Public Relations, like life, is all about timing. The other day I was pulling my hair out, pitching and trying to secure media coverage for clients when my phone rang from a number I didn’t identify. I have this weird, immediate skepticism about numbers I don’t know combined with this uncontrollable urge to pick-up. I imagine it’s what a fish feels like when they see a lure in the water -- I know that’s a lure but I can’t help eating it!
Thankfully this was a good call - a reporter looking for a medical expert reference that would be perfect for one our clients, Dr. Phil (No, not that Dr. Phil). The problem is their deadline was yesterday. In fact, I was receiving this call because their first choice wasn’t getting back to them. I’ve no problem being second choice or being called at the last moment.
I was able to connect the reporter and my Dr. Phil within the hour and a couple of days later it was my client who was getting the press coverage and not his competition. How’s that for a swing of events - press coverage plus shutting your competition out from coverage? That’s a win in my world anyway you slice it.

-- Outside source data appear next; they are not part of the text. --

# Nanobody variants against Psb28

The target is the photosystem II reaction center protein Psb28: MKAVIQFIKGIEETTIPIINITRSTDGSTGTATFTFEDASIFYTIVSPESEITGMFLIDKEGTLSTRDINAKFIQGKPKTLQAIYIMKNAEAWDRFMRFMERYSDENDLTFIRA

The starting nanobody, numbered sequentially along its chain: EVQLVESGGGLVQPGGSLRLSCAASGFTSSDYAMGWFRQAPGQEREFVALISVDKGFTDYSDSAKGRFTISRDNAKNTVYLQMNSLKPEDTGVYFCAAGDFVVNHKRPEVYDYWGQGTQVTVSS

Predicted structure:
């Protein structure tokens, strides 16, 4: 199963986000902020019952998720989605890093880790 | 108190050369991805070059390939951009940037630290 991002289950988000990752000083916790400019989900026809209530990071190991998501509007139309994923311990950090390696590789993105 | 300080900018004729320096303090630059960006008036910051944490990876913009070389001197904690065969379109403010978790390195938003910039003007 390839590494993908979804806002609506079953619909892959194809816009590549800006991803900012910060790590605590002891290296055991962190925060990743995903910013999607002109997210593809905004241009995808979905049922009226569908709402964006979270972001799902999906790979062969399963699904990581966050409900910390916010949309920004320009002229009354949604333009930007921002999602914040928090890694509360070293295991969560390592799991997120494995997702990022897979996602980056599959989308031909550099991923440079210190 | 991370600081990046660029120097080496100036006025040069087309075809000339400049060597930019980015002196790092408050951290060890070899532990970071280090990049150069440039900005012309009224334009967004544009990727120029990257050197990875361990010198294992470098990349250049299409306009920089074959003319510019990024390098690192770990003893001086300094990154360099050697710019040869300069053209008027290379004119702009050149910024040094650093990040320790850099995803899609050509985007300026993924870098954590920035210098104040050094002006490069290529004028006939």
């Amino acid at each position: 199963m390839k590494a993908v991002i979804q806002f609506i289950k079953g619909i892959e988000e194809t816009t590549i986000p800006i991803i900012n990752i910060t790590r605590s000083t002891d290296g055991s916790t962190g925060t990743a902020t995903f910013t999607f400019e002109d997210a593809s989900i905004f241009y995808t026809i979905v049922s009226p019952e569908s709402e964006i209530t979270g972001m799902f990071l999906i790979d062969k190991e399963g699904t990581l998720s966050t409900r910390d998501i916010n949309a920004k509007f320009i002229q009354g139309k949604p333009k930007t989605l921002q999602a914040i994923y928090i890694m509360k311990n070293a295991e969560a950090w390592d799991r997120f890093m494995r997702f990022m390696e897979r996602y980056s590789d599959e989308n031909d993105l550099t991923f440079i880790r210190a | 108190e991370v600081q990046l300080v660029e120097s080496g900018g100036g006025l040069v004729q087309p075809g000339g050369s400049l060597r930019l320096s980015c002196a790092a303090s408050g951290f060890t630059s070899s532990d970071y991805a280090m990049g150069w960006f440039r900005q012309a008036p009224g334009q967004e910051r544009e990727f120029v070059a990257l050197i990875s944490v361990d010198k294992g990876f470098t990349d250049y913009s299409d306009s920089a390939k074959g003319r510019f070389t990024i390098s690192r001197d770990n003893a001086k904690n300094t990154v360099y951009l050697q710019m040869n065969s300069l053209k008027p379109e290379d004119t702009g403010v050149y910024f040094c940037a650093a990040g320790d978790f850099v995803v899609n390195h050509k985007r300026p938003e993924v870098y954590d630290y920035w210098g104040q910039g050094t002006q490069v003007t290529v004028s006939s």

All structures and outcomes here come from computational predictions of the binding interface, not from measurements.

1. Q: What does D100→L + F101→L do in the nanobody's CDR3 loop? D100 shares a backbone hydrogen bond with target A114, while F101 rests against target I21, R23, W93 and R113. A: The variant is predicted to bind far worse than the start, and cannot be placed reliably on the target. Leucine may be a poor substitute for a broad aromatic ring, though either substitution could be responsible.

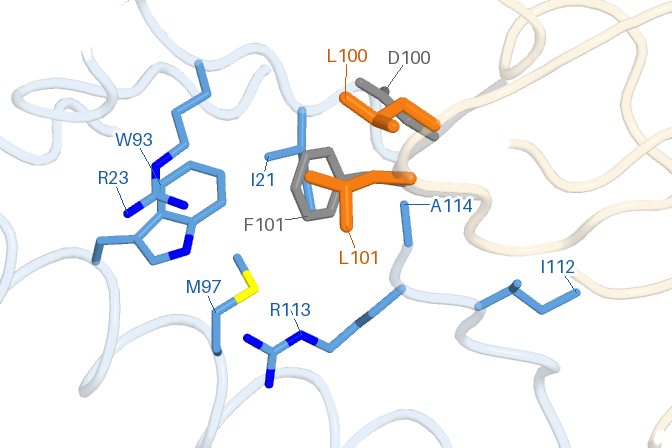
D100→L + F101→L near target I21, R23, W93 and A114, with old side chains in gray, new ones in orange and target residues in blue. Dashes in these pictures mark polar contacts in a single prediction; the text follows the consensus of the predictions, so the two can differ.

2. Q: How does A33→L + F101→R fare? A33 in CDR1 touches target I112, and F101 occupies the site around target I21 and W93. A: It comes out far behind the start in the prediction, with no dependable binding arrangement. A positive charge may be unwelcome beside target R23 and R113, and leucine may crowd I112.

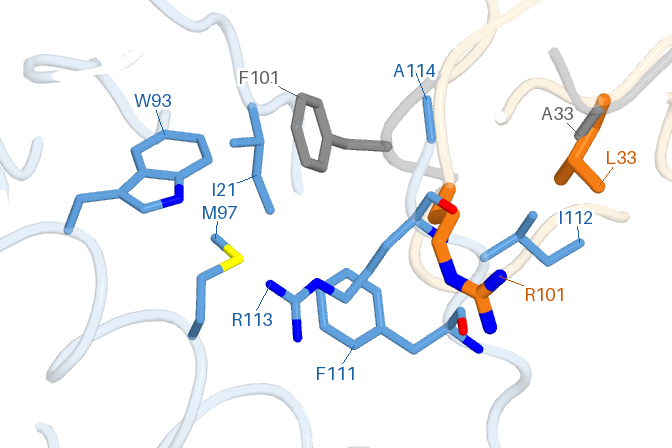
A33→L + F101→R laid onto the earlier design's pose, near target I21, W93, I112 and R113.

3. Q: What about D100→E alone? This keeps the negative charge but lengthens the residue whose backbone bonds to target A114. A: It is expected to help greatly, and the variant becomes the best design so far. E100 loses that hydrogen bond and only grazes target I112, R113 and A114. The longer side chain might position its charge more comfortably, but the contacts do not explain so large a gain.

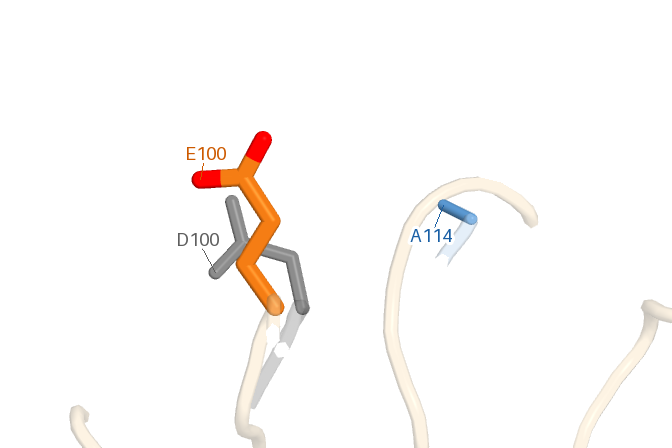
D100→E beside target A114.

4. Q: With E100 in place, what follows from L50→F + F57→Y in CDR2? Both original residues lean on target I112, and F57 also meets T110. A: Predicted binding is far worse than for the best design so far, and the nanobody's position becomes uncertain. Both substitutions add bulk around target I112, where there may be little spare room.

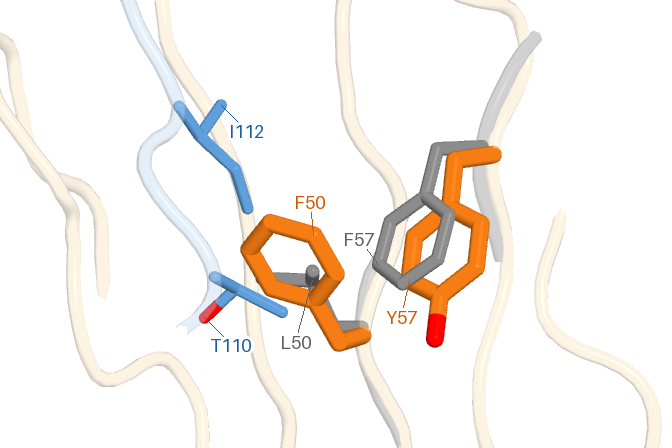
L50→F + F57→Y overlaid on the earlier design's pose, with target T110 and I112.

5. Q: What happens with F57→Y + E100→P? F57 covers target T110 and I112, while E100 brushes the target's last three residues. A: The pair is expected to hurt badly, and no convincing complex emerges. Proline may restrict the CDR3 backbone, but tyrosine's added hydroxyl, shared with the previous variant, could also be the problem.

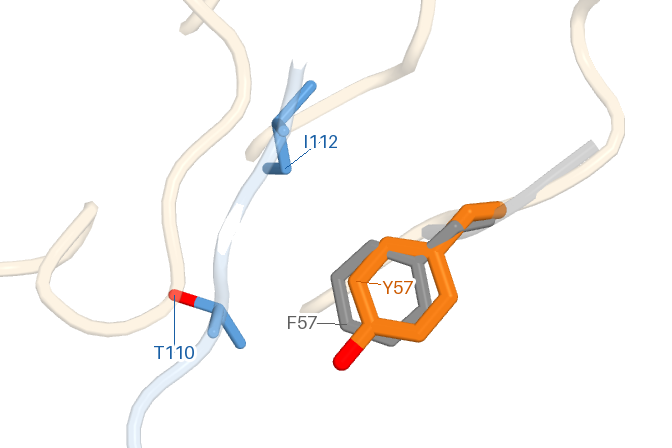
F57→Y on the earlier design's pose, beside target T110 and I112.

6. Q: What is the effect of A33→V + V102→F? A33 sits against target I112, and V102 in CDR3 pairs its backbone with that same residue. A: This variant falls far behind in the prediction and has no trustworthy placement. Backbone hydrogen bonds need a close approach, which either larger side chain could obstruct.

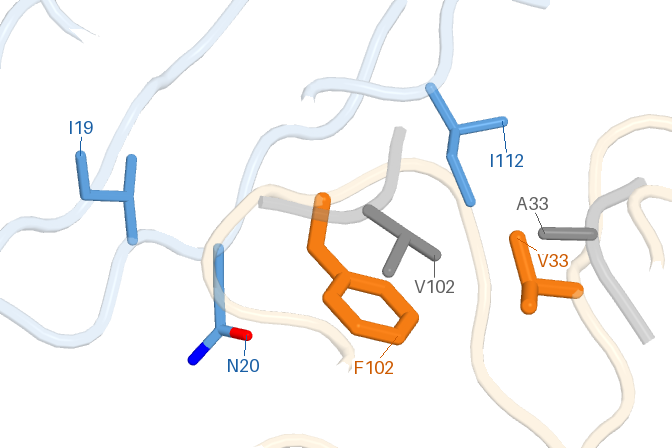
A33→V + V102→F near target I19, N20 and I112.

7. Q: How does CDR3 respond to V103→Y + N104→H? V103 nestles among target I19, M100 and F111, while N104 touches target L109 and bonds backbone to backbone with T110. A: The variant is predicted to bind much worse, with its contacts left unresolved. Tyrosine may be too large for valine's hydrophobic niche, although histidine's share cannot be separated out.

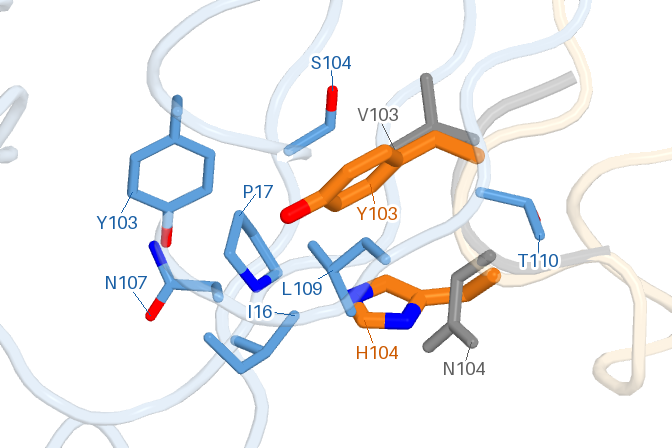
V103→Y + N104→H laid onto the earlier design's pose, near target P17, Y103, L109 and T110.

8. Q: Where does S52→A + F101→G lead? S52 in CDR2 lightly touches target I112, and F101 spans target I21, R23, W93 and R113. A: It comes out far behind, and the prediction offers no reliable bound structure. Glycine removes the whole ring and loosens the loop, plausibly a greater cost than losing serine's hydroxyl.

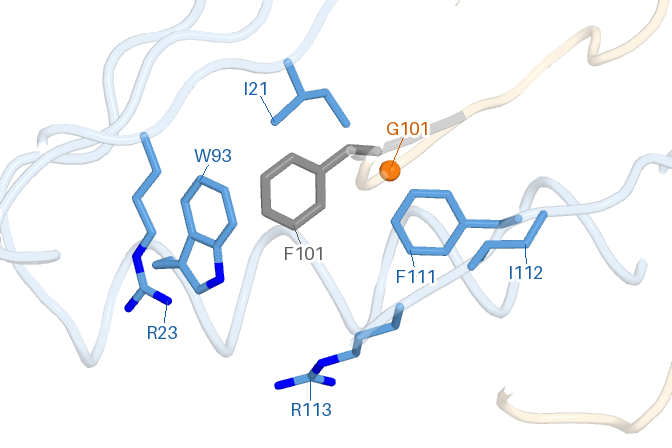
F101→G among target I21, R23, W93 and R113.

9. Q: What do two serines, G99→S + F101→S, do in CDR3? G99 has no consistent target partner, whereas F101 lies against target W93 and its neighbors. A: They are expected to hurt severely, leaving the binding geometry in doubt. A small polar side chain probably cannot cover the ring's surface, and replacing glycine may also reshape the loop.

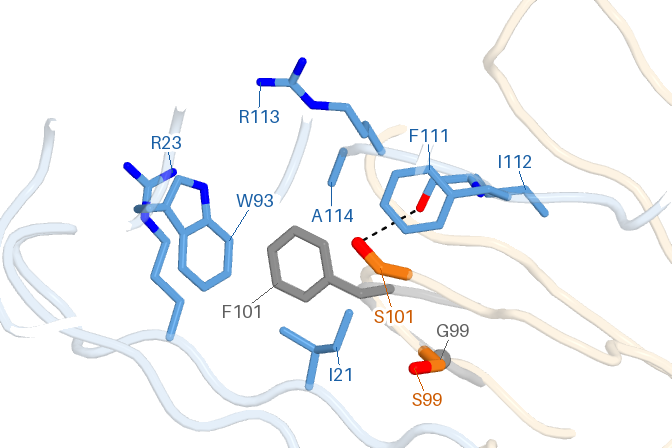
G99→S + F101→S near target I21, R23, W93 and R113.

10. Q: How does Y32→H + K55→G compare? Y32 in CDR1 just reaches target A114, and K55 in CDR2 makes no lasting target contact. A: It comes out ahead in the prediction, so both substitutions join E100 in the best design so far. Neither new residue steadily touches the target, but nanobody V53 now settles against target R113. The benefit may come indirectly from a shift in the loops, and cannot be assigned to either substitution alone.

So what can we learn here? The reason I was able to get Dr. Phil to respond so quickly wasn’t luck or good fortune. Quite the opposite. I had coached him from our very first meeting. It was a test of sorts for all potential clients. It’s important that before starting any PR campaign that a client understands there will be a lot of work required on their part. Public Relations is not a set-it and forget-it initiative. The public relations firm can get the media to the prom but they are only interested in dancing with the client. If the client isn’t a willing participant, the whole process breaks down.
Here’s our checklist we discuss with prospective clients before coming aboard. If any of these actions are not able to be met, then it’s not going to be a good fit for WildStory.
- Stress the importance of quick turn-around to clients
- As a client, be eager to help, this is what you’re paying for
- Understand that the window is finite, what is interesting today, may not be interesting tomorrow. Your chance at media coverage is about being opportunistic.
- Treat each media interaction as an interview or first date. Be engaging, be charming, be likable.